そこに実際に知っている人がいると、彼らを理解するためにその国の歴史や文化にも関心がでるし、彼らのために「世界の平和」を具体的に祈ることができるよ、って。

いやー、目から鱗が落ちましたね。はらり~と。

この雑誌の記事にありましたが、ポーランドの人が抱いてくれている信頼や憧れと言った親日的な感情は、言葉にしてしまえば「日本とポーランド」なんですが、その根底にあるのは、やっぱり個人と個人のつながりであるわけです。
シベリアで大変な苦労をされた方々が、日本人の支援によって救われた。そして、故国に帰られた後も大変なご苦労をされて今に至るのですが、それでも日本という国を忘れずにいてくださる。

ワタシ達はそれぞれが個人であり、それぞれの事情や個性を持っているわけですが、それぞれの「国」という看板をも背負っているんだな、ということをワタシは初めて認識したのですね。


個人的な付き合いにおいて、「あいつのすることなら信じてみるか」というのがあるじゃないですか。
国と国の信頼というのも、結局はそこなんじゃないですかね。具体的に知っている誰かが信じられるか信じられないか。
政治家という人たちは、ちょっと違うのかもね~? と思わなくもないですけど、でも、きっと基本はそこだと思うんですよね。

入学式という場で、ワタシはそこにひとりの「ポーランド人」の姿を見、話を聞きました。
そこは双方向性のある場ではなかったので、ワタシのリアクションが彼に届くことはありません。
ですが、ワタシは彼の言葉を受け取ったからこそ、この雑誌を手に取り、記事を読んだわけです。
それもひとつのリアクションですよね?

そっかー、ショパンってポーランドの人だったのか…(⌒_⌒; タラタラ とかね。
↑↑↑ 知らんかったのかい! って突っ込んでくださっていいんですよ…。
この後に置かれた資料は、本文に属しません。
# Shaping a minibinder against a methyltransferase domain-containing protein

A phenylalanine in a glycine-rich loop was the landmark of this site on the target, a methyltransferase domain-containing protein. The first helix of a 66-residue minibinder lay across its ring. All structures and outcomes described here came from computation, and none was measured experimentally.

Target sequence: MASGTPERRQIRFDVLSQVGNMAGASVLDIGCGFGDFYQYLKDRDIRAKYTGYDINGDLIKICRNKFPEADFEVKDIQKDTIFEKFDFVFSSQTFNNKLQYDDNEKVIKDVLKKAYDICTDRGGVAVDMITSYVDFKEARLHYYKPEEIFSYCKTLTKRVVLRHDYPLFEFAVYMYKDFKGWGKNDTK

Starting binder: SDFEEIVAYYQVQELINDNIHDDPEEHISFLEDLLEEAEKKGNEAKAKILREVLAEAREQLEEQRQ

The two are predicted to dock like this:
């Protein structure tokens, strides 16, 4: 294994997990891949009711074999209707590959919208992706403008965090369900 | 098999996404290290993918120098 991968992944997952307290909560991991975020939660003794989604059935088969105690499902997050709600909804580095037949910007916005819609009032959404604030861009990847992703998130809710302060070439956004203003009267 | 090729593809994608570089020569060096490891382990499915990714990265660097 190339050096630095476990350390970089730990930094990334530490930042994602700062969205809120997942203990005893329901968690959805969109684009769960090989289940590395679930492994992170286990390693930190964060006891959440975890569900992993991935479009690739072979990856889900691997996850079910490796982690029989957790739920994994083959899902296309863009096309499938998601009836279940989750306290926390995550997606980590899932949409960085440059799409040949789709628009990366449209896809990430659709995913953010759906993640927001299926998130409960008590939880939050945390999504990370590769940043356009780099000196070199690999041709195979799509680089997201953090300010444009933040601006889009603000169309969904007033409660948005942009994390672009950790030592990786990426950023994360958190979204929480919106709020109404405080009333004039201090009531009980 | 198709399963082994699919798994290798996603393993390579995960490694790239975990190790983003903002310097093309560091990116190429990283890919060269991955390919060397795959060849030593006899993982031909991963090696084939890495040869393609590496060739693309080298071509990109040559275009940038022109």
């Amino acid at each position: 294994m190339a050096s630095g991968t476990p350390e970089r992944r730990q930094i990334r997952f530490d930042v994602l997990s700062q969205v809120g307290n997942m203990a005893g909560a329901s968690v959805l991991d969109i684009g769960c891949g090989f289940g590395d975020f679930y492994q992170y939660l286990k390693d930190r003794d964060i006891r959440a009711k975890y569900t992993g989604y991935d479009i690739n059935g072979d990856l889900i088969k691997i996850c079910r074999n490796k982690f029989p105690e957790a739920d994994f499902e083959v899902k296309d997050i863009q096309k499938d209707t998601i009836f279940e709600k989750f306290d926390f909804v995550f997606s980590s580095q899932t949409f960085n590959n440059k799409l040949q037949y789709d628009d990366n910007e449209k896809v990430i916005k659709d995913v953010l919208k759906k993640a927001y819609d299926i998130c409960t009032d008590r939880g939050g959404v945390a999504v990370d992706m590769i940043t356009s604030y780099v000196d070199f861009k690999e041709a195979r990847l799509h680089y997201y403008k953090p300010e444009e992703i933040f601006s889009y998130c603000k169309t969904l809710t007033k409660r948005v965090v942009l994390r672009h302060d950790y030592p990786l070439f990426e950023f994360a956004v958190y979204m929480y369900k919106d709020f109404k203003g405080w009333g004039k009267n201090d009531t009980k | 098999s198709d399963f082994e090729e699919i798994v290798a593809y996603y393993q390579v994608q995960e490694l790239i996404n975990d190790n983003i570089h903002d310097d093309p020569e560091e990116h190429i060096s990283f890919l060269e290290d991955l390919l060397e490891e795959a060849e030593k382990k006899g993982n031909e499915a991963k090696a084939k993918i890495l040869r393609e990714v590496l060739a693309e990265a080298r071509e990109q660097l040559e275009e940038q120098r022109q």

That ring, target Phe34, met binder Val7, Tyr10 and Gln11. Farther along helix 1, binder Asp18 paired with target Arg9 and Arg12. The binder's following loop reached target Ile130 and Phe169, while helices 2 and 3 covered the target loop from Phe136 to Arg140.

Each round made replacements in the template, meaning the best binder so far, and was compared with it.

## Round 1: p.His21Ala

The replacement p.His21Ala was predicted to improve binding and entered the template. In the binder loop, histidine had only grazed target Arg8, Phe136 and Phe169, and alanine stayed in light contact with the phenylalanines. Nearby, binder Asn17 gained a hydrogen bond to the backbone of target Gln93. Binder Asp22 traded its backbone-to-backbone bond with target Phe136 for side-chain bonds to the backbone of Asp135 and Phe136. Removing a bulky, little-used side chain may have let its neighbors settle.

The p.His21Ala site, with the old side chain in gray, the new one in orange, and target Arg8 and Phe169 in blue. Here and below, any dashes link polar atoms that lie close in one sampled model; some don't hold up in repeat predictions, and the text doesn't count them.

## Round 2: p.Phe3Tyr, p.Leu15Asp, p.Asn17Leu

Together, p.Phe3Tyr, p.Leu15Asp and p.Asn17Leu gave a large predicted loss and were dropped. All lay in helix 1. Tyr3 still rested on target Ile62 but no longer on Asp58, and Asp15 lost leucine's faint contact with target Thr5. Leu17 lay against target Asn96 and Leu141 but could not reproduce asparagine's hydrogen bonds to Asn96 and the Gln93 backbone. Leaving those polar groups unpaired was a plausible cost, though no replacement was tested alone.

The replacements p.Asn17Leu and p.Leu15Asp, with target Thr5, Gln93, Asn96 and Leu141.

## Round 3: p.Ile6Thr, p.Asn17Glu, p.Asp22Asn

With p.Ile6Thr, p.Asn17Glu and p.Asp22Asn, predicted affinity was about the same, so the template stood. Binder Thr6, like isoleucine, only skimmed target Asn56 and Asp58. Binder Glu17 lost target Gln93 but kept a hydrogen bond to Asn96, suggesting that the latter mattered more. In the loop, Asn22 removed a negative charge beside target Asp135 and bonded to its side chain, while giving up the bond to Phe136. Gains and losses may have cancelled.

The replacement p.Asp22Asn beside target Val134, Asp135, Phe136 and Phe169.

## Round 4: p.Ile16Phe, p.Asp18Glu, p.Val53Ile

とほほ。。。


発信者の表現に何かしらの影響を受け、受け手がリアクションを取る。
その受け手の表現は、発信者に伝えられる時もあれば、全く別人に伝えられる時もある。
それがコミュニケーションということで、人のつながりというモノなんだろうと思うわけです。

この記事は最後にこう結んでありました。
「かつて窮地に陥った異国の人々に救いの手を差し伸べたときのように、温かく勇気に満ちた心で、今を生きることができているか」

先人の行いは、日本とポーランドをつなげただけでなく、時間を超えてワタシ達ともつなげてくれました。
うまく言葉にできませんが、何かしらスゴイものを受け取ったとワタシは思ったのでした。